What do TVs and girls have in common ? They both show you stuff when you turn them on!
What did Homer Simpson say when he ran over a deer? DOE!
Kid -dad I want santa to give me iphone Indian poor dad- son santa is deaf Kid-no he is not I saw him on Tv yesterday Indian poor dad-oh actually I asked him to for a new wife may be he is wearing AirPods Kid-you are my santa daddy Indian poor dad- pull down you pants son Kid-it's not apple product Indian poor dad -its banana
It was September 10, 2001 when I stayed up watching TV shows. I woke up late to work at The World Trade Center. But it was burning. I said out loud, " I was late! I'm happy I was late to work! I mean.. I could've di-" I was then beaten and bruised by the emergency services.
A man is watching TV and his wife comes down and says"I just fell down the stairs, did you not hear me?" Man,"Sorry i thought it was the start of Eastenders"
A kid is watching TV and sees an ad about adopting an animal. He then turns to his mother and says, “Do we have to adopt a donkey?” “No,” replied the mom, “but we decided to do it... we adopted you.”

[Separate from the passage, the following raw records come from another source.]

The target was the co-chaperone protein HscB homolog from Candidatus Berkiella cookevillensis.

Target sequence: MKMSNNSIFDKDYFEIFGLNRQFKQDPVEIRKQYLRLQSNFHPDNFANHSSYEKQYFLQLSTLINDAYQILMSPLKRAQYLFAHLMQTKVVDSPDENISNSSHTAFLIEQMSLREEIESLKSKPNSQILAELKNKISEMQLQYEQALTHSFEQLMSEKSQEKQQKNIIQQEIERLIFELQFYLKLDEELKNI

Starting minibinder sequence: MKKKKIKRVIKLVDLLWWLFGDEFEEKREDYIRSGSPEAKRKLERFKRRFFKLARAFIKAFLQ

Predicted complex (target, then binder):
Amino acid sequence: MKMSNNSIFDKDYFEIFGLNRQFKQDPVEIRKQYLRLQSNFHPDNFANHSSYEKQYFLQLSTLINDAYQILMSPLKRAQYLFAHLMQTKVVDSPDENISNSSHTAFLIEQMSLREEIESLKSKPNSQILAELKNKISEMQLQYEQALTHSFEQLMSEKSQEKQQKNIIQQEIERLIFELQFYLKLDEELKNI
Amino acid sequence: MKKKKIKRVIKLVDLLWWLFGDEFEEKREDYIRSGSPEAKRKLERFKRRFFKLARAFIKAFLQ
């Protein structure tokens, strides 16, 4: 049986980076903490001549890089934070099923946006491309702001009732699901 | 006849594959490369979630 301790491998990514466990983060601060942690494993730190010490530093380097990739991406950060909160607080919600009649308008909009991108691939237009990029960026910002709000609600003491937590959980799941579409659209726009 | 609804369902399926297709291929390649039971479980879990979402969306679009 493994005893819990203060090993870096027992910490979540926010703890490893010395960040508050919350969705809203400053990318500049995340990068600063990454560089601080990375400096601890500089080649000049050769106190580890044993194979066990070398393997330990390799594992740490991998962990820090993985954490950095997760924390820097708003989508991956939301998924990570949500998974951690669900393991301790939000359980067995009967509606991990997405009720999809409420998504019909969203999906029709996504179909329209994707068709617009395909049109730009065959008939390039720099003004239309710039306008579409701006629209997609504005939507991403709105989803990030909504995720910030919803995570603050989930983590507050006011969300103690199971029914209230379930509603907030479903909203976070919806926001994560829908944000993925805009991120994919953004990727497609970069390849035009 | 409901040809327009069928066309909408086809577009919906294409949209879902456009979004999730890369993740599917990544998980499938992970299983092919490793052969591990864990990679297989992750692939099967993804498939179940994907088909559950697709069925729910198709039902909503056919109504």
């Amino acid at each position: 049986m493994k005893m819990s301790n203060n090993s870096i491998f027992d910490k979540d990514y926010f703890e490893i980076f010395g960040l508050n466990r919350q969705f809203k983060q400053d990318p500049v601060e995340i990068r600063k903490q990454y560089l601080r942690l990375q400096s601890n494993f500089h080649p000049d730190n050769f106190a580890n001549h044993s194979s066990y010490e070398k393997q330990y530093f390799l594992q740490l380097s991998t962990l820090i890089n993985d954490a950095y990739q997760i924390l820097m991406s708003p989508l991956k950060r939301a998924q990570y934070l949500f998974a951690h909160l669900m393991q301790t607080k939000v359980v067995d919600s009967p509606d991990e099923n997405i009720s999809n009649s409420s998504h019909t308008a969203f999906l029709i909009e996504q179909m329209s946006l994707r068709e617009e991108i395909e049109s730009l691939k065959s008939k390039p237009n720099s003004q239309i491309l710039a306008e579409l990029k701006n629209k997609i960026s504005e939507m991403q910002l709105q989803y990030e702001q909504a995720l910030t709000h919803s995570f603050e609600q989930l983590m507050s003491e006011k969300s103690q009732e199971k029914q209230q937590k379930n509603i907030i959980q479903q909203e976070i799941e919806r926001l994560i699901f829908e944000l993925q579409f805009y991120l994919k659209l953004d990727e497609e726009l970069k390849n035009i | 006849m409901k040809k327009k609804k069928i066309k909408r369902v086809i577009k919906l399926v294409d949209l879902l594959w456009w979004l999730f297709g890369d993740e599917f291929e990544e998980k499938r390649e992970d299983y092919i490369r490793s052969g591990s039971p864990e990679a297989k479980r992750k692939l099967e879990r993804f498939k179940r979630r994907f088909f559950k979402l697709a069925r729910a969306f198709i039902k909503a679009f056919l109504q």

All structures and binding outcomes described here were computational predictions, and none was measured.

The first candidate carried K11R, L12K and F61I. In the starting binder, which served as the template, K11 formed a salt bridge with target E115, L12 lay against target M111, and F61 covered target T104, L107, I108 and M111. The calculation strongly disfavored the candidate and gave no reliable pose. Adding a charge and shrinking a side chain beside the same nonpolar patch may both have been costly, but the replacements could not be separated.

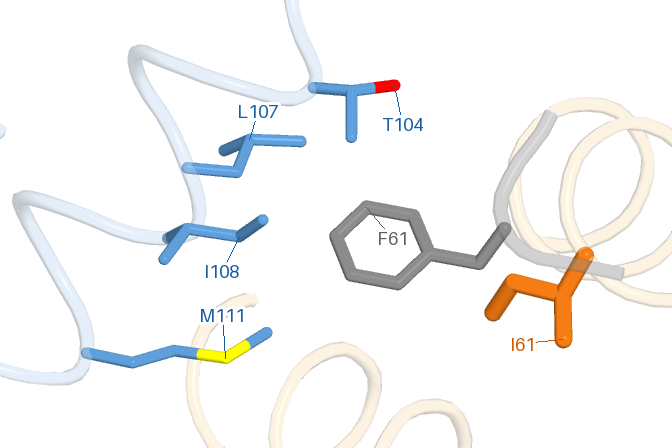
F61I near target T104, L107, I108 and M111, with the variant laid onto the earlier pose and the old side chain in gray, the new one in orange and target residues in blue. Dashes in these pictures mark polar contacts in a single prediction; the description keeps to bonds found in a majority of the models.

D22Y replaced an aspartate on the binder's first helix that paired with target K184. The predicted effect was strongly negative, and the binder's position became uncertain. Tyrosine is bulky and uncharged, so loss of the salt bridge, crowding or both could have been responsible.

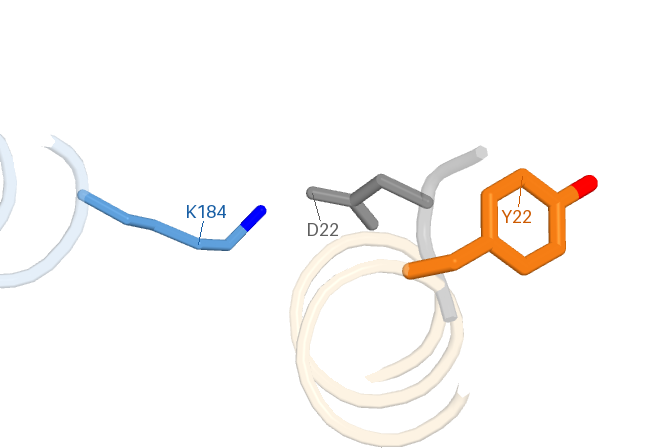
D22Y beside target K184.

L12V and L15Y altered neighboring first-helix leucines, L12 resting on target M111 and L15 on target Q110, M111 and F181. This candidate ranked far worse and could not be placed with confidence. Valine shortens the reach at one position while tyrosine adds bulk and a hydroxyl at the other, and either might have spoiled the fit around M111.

I just watched a documentary about beavers. It was the best dam show I've ever seen.
What was Stephen Hawking's favorite TV show?
Robot Wars.
I was going to watch the origami world championships before it folded.
But it was only on paper view.
I heard that Jimmy Savile never wanted to be famous... All he ever wanted was to settle down, and have kids.
what do you call a funny family of chairs, a sitcom
How do you stop your newspaper from flying away in the wind? -- Use a news anchor.
What's Saudi Arabia's highest rated sitcom? -- How I bought your mother.
Yo mama so fat, when she walked by the TV, I missed three episodes.